Question

prove that the line segment joining the midpoint of any two side of a triangle is parallel to the third side and is half of it. (by mid point theorem)

Answer 1

$\underline\mathfrak\green{Given:}$

In ∆ABC

D and E are two mid points of AB and AC

respectively

•°• AD = DB

AE = EC

$\underline\mathfrak\green{To\:Prove:}$

(i) DE ll BC

(ii) DE = $\bf\frac{1}{2}BC$

$\underline\mathfrak\green{Construction:}$

Draw lines 'l' through C such that L ll BA and produce DE to intersect 'l' at F.

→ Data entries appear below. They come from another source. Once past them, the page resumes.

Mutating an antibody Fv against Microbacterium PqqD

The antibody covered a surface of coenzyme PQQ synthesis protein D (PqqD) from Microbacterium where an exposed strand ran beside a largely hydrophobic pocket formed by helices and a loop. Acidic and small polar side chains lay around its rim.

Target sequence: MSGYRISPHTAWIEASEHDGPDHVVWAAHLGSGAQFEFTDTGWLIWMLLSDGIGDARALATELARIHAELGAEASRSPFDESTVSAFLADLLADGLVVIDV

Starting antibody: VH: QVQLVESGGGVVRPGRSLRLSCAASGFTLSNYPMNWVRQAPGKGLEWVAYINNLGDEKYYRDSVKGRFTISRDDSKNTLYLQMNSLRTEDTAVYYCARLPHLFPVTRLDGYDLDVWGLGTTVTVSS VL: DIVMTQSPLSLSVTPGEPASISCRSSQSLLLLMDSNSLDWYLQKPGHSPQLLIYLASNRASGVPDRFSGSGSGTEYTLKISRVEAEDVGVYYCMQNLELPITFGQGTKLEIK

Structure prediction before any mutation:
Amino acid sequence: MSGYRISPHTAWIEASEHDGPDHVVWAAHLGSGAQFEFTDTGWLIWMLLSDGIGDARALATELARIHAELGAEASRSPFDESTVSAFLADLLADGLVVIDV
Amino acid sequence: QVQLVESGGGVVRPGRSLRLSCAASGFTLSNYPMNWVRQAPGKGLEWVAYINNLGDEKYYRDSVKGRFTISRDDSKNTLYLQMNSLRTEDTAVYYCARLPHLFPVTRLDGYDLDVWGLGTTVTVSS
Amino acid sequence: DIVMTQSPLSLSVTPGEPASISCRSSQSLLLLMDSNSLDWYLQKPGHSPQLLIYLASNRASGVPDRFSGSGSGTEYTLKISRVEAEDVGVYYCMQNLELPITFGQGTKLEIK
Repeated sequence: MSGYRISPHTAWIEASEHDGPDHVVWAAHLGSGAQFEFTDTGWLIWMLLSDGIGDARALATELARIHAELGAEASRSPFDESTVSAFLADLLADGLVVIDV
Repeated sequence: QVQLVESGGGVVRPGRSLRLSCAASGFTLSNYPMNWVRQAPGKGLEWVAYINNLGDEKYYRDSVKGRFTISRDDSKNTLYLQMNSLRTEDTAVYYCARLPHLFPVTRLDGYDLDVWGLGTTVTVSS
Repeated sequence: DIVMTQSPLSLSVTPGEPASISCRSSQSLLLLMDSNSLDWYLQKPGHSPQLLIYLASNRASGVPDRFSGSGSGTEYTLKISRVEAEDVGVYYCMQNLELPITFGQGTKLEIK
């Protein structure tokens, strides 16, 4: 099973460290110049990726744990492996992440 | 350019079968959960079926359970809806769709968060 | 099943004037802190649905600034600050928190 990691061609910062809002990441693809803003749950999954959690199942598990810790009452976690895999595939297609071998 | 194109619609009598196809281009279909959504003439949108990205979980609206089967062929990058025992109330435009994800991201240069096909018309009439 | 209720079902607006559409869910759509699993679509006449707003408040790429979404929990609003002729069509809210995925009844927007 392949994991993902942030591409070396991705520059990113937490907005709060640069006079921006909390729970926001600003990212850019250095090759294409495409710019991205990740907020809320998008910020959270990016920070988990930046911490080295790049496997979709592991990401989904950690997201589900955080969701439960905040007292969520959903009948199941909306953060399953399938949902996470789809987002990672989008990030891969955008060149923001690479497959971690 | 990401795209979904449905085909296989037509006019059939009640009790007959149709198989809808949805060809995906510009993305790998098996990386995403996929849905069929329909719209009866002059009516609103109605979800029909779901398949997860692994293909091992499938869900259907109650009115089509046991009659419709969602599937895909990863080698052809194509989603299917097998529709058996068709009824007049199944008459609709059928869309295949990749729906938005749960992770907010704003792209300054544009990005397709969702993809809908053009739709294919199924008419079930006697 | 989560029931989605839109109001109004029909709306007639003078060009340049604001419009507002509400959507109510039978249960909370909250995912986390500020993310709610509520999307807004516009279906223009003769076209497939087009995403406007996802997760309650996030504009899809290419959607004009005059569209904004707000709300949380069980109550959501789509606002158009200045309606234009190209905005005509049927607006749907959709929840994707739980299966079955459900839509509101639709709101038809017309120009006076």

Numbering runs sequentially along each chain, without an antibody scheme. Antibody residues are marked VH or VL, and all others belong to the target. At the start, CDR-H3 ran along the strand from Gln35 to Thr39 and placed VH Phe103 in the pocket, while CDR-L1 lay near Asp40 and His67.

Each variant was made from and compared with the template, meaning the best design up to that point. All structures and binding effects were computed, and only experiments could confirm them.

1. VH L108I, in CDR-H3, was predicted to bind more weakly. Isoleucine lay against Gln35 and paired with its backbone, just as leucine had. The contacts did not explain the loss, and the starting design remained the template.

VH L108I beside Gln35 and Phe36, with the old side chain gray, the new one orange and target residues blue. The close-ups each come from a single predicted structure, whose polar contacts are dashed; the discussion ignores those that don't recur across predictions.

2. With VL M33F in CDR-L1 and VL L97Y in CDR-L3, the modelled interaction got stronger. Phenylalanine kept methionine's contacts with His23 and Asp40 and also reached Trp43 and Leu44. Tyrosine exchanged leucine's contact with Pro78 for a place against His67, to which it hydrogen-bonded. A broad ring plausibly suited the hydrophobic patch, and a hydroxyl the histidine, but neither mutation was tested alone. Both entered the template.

$\underline\mathfrak\green{Proof:}$

(i) AE = EC (given)

$\angle$1 = $\angle$2 (vertically opp. angle)

$\angle$3 = $\angle$4 (alternate interior angles)

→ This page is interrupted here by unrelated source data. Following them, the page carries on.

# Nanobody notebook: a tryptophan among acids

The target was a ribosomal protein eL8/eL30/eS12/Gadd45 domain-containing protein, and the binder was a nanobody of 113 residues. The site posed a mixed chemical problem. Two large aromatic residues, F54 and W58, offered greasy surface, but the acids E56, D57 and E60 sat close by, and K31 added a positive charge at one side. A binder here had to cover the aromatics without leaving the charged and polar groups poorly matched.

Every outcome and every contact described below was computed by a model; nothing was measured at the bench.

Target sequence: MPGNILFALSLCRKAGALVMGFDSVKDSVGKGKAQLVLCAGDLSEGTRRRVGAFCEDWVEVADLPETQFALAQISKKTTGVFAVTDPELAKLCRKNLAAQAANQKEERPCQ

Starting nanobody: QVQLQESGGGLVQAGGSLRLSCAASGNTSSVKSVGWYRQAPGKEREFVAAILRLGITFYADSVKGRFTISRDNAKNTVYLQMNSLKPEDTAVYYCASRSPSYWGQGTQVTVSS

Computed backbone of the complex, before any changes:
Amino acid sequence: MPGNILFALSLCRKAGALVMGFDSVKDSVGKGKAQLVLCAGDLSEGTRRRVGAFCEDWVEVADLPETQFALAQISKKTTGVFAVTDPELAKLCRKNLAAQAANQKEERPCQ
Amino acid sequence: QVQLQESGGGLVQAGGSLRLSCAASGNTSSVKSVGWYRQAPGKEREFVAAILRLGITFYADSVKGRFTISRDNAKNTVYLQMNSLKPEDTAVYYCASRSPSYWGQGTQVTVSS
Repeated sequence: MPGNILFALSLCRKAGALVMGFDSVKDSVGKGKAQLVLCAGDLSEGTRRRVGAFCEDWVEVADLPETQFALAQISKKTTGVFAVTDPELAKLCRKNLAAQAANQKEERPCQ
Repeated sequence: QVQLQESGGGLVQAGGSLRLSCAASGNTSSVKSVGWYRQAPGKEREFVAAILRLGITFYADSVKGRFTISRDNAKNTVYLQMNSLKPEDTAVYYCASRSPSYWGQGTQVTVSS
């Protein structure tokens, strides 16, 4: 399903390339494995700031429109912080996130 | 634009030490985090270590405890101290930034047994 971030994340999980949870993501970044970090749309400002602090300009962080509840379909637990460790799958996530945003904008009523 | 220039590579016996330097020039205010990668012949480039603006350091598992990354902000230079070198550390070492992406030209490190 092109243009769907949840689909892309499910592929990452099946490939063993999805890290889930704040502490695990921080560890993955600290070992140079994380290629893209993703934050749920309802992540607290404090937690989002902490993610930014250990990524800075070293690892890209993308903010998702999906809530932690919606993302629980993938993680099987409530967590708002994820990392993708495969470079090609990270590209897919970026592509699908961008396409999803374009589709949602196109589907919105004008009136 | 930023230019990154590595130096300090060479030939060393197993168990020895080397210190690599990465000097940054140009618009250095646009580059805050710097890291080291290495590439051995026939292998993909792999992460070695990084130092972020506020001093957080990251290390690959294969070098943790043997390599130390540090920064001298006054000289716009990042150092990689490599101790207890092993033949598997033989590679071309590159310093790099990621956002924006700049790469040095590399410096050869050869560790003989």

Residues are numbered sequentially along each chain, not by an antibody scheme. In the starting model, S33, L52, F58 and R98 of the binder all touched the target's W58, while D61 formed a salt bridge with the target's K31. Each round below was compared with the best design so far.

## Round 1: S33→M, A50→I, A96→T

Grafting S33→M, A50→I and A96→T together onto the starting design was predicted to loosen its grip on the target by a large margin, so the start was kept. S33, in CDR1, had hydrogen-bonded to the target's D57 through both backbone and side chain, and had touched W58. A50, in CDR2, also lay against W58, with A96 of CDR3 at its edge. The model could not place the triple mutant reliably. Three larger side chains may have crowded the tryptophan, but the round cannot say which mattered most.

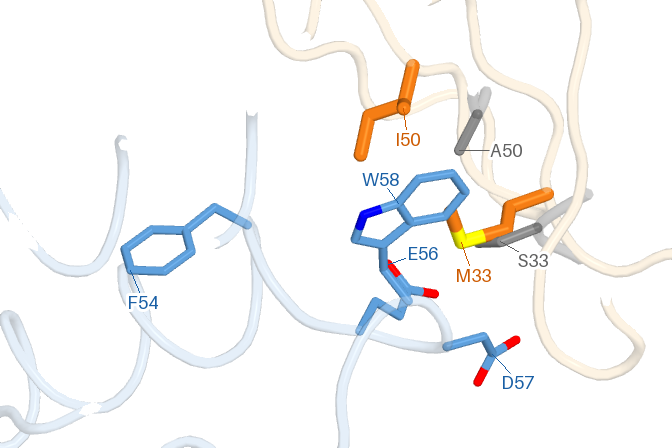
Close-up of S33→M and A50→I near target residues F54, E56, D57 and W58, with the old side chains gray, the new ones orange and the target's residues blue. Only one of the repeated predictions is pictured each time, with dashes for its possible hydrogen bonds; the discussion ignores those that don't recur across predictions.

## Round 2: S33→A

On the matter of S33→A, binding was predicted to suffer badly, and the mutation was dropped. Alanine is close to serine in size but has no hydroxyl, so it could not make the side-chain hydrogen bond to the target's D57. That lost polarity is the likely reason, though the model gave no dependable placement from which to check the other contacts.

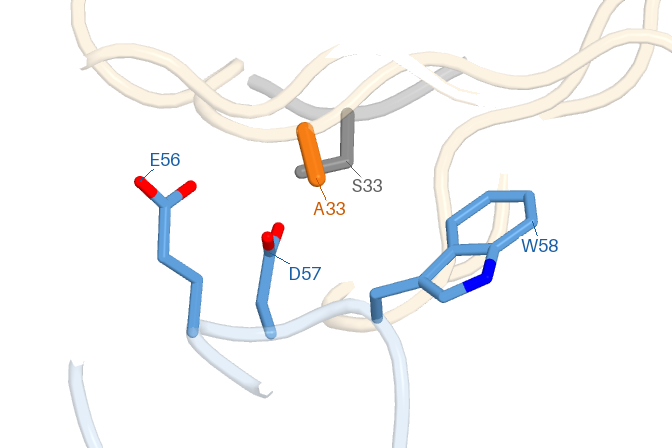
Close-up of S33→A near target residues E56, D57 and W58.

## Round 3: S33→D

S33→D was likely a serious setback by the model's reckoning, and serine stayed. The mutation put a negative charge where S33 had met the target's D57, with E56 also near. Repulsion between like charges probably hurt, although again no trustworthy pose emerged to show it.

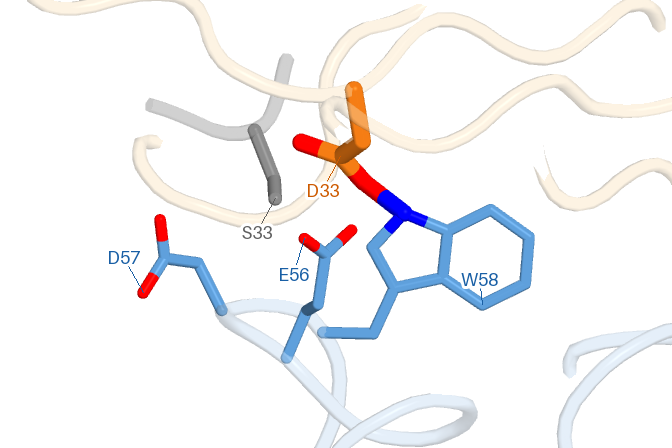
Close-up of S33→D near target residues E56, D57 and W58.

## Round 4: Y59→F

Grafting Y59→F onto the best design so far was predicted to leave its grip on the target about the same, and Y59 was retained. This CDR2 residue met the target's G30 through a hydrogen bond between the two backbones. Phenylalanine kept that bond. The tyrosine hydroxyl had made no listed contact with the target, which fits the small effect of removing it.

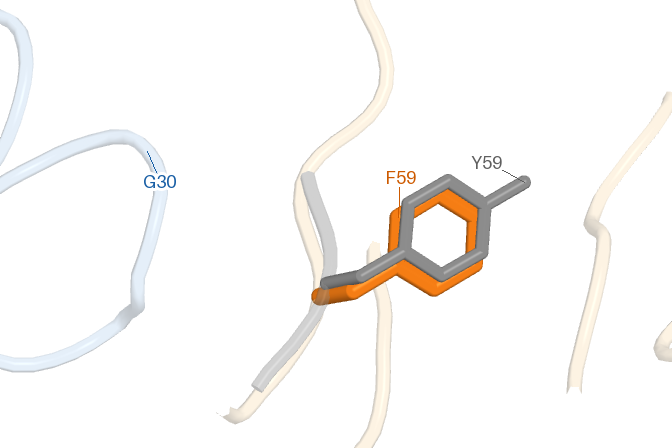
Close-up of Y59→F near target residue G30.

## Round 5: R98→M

$\therefore$ ∆ADE $\congo$ ∆CFE (AAS)

1. DE = EF (cpct)
2. CF = AD (cpct)
3. Also, AD = BB (given)

From (2) and (3)

CF = DB

°•° CF = DB and CF ll DB (construction).

$\therefore$$\bf\underline{BCFD\:is\:a\:llgm}$

$\therefore$$\bf\underline{DF\:ll\:BC}$

$\bold{\large{\boxed{\sf{\pink{or,DE\:ll\:BC}}}}}$

(ii) DF = BC (BCFD is a llgm opp. sides of llgm are equal)

DE + EF = BC

2DE = BC

$\bold{\large{\boxed{\sf{\purple{or,DE=\frac{1}{2}BC}}}}}$